Размышляя таким образом, я заметил, что правая сторона моей нижней челюсти потеряла чувствительность и превратилась в посторонний объект, непонятно как попавший мне в рот. За дверью снова заверещала бормашина, но я не почувствовал никакой боли. Только возню. Он сделал ей укол, бесстрастно сообразил я.
Но страсти не заставили себя ждать. В следующую секунду у меня возникло желание ворваться в кабинет и что-нибудь крикнуть. Еле удержавшись, я прогнал несуществующий наркоз из своего рта и побежал к окну в дальнем конце коридора. Женщина что-то крикнула мне вслед. Должно быть, она подумала, что я обезумел от боли и решил выброситься.
Окно было открыто. Я опёрся о подоконник и выглянул наружу. Шёл неторопливый дождь. Прохладный влажный воздух действовал успокаивающе. Я высунулся дальше и почувствовал тяжёлые редкие капли на своём лице. Двумя этажами выше они барабанили по жестяной крыше поликлиники. Внизу, прямо напротив окна, промокал наш мрачно-бордовый «Опель».

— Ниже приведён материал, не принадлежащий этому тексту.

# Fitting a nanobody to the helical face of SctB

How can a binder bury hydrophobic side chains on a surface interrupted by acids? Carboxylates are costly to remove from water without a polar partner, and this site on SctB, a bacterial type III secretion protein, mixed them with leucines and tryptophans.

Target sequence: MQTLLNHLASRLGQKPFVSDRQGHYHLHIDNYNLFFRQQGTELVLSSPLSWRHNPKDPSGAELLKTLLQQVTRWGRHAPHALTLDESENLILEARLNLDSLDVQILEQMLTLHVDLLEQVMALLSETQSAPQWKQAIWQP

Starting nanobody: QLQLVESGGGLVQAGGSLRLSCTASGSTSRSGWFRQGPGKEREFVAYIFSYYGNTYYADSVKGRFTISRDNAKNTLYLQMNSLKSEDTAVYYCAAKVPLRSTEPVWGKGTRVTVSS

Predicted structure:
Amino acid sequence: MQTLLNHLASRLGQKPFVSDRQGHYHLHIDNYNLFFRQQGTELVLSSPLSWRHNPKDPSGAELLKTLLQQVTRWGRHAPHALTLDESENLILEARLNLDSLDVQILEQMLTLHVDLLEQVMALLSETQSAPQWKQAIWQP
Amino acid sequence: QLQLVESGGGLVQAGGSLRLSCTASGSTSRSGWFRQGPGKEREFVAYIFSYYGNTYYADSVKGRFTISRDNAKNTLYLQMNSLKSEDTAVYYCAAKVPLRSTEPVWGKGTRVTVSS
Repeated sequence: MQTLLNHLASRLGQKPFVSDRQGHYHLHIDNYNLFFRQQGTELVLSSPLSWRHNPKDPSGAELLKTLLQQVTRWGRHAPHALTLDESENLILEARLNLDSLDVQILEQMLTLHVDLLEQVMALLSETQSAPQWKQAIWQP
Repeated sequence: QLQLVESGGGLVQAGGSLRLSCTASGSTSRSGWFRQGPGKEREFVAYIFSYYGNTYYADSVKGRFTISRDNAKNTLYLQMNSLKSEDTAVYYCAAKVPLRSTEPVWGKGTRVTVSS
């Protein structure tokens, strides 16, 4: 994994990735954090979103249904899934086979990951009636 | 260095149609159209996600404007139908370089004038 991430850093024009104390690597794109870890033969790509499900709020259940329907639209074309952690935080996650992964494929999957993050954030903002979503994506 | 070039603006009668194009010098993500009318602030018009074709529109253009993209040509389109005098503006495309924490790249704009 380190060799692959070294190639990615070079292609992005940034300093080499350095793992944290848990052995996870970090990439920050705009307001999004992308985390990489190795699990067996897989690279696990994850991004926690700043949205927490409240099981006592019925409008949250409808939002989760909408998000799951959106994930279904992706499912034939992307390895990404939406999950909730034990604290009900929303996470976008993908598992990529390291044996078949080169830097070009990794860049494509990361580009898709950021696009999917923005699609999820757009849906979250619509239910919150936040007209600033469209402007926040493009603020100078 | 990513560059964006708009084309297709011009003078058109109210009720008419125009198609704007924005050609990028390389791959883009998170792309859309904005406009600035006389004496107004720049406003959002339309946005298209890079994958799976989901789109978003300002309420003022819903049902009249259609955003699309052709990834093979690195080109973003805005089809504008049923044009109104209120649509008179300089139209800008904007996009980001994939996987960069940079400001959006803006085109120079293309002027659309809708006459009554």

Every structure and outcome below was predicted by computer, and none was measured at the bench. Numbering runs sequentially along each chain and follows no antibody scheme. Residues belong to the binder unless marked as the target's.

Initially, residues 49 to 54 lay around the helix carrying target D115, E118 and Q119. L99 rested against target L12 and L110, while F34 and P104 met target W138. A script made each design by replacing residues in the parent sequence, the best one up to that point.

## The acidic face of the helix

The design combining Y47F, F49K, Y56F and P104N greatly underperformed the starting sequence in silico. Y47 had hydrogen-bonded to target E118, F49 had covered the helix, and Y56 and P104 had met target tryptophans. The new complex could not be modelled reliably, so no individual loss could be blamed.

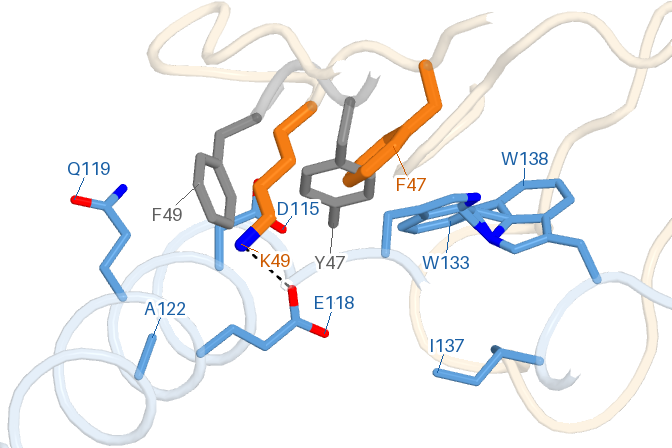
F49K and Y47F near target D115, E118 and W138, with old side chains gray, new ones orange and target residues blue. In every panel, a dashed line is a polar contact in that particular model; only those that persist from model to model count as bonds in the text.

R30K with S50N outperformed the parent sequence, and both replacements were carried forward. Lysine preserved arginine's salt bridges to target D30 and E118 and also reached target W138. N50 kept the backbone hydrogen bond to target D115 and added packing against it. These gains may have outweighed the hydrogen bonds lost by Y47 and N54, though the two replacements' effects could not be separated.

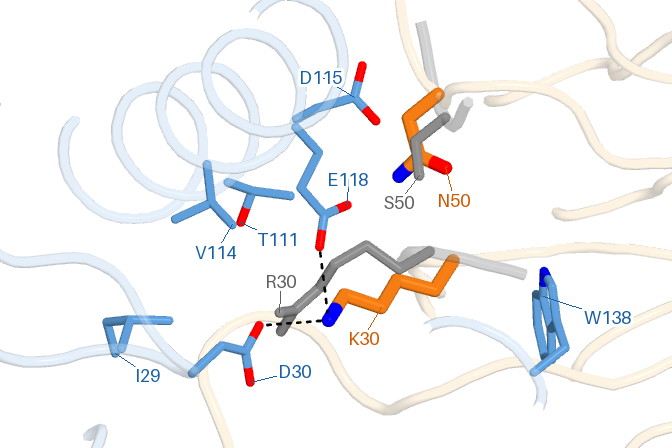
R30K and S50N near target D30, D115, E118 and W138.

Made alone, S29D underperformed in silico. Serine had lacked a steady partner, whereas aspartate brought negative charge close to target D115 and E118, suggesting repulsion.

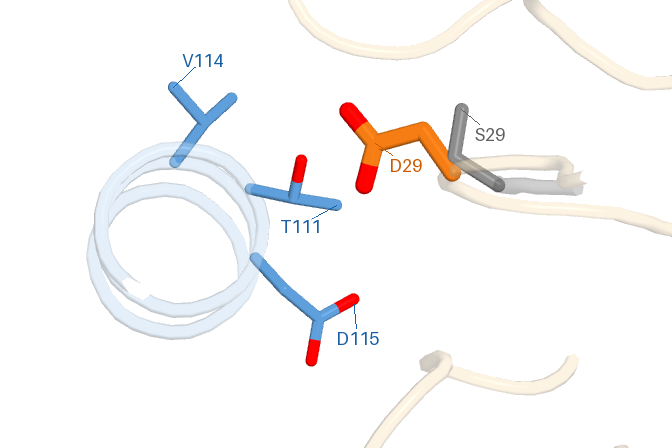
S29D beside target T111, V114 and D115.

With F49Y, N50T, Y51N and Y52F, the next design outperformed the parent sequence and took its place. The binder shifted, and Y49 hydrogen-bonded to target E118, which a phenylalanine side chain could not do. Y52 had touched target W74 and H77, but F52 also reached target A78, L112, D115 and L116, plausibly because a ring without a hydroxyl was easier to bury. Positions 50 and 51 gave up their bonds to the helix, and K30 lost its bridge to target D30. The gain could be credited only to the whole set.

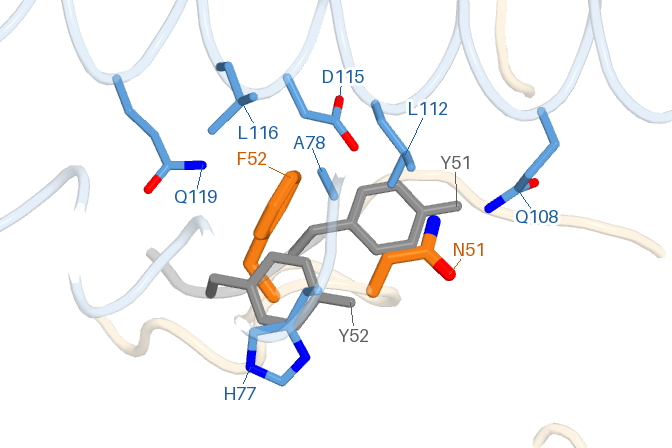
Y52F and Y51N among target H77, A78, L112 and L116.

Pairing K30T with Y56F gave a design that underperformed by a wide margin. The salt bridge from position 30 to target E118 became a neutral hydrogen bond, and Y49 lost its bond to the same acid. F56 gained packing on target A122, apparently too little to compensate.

Я закрыл глаза и попытался ни о чём не думать. Ощущения, стоявшие в стороне, восприняли это как сигнал к действию. Не больше чем через полминуты я был почти уверен, что нахожусь в стоматологическом кресле и мою нижнюю челюсть активно сверлят и ковыряют под местным наркозом. Такой была общая картина. При желании я мог различать детали; нужно было всего лишь привязать внимание к какой-нибудь одной части тела. Мне мерещилось, что мои руки не опираются ни на какой подоконник, а лежат на мягких подлокотниках, сжатые в кулаки и непривычно лёгкие; что на мои ноги, с которых в одночасье испарились кроссовки, никак не давит вес моего тела; что моя голова, неестественно запрокинутая, уже устала упираться в угловатую подставку и мне ужасно хочется хорошенько ею встряхнуть, но сделать это, по понятным причинам, невозможно. Ещё минуту спустя мне стало казаться, что красноватая тьма перед моими закрытыми глазами медленно светлеет и в ней уже можно разглядеть яркий источник света и массивную тёмную фигуру, склонившуюся надо мной. Отдалённый звук бормашины приблизился. Когда он внезапно оборвался, я отчётливо услышал жизнерадостный советский хит шестидесятых годов, вероятно, заказанный любящими детьми и внуками для дорогой бабушки.